We can’t solve the future of work today or tomorrow but we can experiment with the trends. What we should be doing is purposefully deconstructing why we gather in the first place. We should really get under the skin of our organisational culture and understand how we wish to ‘do the doing’ and ‘communicate’ in the pursuit of productivity. We can nudge forward to create a better internal communication culture for starters.
We should accept that technology for communication and productivity is a key part of our future. This involves choosing the communication tools that fit the type of work we’re trying to do and use their strengths. We can use technology for eliminating time through asynchronous means such as email or online messaging tools like Basecamp. This in turns creates transparency.
If an email does the job of a meeting then purposefully use email.
If you want everyone to hear you then record a video and distribute it to everyone.
In support of climate change we can actively avoid the most wasteful of trips but still meet and use renewable energy to power our greater technology consumption.
A short-term real problem is that it turns out coming to work and seeing people in-person was a positive by-product – it met a social need – which helped our well-being. New solutions will emerge to mitigate this serious obstacle.

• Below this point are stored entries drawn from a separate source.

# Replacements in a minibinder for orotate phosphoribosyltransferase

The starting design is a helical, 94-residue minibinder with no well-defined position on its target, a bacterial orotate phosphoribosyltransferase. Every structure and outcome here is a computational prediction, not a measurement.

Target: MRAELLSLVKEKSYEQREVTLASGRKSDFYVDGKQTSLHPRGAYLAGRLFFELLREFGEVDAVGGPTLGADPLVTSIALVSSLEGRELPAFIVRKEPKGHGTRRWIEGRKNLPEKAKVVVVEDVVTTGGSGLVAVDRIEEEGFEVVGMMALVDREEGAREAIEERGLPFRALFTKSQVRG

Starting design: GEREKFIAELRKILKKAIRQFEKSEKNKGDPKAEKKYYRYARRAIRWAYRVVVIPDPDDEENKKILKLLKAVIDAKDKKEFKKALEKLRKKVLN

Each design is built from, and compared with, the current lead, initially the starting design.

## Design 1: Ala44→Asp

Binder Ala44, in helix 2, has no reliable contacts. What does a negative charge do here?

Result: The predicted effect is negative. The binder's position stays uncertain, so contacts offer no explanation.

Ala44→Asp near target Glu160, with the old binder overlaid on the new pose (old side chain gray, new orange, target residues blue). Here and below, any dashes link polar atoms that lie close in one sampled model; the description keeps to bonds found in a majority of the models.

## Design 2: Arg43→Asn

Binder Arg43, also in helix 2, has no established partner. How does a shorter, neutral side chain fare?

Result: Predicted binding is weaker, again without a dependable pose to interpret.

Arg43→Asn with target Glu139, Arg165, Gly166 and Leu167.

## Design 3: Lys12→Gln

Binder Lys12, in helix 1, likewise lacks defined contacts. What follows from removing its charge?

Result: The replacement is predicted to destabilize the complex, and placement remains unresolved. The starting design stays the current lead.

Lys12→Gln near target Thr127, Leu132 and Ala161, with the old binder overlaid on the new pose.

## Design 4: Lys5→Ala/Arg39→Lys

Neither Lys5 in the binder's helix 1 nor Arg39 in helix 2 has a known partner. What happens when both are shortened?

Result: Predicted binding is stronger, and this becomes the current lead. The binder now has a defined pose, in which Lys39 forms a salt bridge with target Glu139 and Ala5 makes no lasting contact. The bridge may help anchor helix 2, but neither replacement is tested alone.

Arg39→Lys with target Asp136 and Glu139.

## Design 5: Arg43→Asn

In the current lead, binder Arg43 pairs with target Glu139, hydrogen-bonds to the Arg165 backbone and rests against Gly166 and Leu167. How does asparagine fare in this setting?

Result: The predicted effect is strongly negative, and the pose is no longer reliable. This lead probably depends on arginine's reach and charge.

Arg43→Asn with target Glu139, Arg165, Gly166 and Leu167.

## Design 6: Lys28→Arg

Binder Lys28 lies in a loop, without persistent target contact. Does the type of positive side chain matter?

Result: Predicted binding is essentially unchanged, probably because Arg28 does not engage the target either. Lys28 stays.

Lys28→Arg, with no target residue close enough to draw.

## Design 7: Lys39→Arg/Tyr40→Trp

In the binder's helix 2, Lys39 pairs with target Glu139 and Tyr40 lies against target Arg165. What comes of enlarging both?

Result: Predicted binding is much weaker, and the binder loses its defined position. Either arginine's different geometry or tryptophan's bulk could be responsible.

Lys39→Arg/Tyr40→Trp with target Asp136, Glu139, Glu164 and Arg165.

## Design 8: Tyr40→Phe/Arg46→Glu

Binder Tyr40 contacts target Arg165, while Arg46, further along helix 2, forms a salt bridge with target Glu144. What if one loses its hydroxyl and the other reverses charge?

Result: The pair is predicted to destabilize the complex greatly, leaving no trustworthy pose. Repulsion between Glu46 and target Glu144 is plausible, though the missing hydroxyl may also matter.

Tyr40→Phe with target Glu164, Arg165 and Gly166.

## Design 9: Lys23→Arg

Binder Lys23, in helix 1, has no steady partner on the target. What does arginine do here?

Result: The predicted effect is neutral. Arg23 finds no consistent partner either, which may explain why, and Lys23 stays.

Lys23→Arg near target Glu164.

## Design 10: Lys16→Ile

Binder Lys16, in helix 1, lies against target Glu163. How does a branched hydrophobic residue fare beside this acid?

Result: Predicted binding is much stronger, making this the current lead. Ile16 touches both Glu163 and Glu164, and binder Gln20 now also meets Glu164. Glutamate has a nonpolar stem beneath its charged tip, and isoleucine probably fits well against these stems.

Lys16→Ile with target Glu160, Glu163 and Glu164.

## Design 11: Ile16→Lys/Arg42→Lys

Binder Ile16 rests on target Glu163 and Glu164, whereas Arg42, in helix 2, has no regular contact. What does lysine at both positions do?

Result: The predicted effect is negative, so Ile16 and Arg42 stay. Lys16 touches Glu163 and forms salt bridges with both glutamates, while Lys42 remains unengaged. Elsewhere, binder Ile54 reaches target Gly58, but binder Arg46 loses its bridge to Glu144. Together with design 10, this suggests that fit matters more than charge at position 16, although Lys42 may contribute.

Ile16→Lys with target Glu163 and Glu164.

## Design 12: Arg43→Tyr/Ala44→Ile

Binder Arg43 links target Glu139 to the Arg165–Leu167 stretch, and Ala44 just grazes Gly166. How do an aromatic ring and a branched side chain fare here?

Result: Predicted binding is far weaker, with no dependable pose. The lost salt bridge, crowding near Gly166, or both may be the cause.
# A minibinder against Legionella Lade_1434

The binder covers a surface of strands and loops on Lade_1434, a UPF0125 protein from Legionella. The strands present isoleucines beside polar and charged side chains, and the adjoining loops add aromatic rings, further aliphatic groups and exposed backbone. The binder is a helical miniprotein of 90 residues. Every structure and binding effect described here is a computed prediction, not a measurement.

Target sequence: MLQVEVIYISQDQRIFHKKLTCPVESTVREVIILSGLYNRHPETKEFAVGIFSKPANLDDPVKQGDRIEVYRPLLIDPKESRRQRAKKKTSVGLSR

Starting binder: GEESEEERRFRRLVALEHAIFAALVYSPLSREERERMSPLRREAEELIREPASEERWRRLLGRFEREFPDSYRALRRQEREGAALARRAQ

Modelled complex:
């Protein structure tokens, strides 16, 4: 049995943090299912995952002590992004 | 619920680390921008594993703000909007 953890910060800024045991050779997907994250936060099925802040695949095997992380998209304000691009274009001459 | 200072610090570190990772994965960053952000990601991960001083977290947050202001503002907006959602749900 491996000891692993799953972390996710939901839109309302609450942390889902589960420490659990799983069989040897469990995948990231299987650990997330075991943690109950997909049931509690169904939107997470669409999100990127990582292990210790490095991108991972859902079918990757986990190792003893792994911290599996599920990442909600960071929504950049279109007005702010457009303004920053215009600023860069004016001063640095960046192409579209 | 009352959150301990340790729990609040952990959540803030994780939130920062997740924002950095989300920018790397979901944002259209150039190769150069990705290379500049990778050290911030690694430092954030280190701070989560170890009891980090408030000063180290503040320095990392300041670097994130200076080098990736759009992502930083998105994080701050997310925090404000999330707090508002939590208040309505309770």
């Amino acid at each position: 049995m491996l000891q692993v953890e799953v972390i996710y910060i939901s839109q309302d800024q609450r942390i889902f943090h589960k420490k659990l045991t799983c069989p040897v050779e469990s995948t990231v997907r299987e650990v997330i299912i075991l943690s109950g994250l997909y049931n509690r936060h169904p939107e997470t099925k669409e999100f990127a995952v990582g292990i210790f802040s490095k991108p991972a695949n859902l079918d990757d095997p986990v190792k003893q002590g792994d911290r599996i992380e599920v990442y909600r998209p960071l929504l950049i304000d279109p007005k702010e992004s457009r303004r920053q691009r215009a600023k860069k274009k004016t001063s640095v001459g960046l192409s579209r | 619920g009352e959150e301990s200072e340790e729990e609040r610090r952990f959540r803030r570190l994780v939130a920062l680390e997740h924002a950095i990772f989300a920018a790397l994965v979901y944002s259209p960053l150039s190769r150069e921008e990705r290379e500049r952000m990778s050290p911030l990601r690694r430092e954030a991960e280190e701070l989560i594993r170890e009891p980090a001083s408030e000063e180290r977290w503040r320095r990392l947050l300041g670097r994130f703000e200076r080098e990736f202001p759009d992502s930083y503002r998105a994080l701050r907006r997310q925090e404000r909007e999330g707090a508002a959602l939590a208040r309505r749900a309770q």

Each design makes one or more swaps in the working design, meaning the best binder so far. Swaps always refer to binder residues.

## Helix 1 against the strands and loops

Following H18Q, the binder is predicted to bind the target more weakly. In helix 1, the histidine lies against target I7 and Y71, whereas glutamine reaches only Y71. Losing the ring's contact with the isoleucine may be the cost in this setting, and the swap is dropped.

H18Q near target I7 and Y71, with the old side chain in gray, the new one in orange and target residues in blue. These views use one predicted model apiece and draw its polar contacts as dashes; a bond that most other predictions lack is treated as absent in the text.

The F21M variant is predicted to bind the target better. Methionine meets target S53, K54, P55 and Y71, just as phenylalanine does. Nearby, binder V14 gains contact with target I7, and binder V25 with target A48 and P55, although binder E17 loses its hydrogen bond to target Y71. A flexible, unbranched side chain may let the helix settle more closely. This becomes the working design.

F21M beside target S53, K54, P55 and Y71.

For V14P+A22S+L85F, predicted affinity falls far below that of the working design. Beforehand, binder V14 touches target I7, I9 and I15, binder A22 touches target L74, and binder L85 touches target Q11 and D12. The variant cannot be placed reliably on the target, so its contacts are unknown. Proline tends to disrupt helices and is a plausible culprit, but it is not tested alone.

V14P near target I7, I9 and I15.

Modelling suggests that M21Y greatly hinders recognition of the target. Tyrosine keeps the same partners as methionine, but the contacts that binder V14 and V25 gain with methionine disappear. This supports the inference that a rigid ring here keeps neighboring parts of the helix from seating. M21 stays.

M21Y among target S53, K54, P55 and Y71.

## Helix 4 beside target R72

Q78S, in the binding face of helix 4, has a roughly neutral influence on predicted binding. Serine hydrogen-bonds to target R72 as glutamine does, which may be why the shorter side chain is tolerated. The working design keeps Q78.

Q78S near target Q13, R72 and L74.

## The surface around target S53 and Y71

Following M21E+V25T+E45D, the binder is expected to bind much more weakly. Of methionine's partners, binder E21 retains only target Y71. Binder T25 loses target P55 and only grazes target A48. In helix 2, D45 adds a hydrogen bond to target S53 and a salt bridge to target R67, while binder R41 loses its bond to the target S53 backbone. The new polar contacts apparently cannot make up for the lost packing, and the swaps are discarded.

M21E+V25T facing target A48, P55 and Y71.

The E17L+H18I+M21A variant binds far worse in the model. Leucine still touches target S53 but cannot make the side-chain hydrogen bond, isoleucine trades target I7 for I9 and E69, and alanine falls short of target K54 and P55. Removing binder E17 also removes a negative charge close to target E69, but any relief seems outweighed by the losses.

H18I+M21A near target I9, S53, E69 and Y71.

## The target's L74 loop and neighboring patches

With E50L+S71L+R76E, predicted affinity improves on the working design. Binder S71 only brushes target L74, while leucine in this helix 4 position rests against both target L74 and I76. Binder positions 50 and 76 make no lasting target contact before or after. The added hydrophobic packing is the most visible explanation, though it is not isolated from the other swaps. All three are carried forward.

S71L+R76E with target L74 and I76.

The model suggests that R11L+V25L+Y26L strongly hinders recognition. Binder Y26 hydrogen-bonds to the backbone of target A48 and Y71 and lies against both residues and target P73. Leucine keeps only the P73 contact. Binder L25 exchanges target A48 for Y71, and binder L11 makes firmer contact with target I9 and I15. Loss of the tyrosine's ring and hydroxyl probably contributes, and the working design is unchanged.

Recently I overheard my young kid roleplaying and saying triumphantly ‘I’m going to work’ as she proceeded to sit at my office chair at home. By the time she is old enough to work many of today’s threats will have been overcome.
What is left when the communication technology is put to the side could be transformational time spent together to achieve even greater work at a scale and speed we can only imagine today.
Zak Mensah is the co-CEO of Birmingham Museums Trust. Before that role he was Head of Transformation for the Culture & Creative Industries Service at Bristol City Council. Zak likes to help people to make a ruckus and make positive change happen.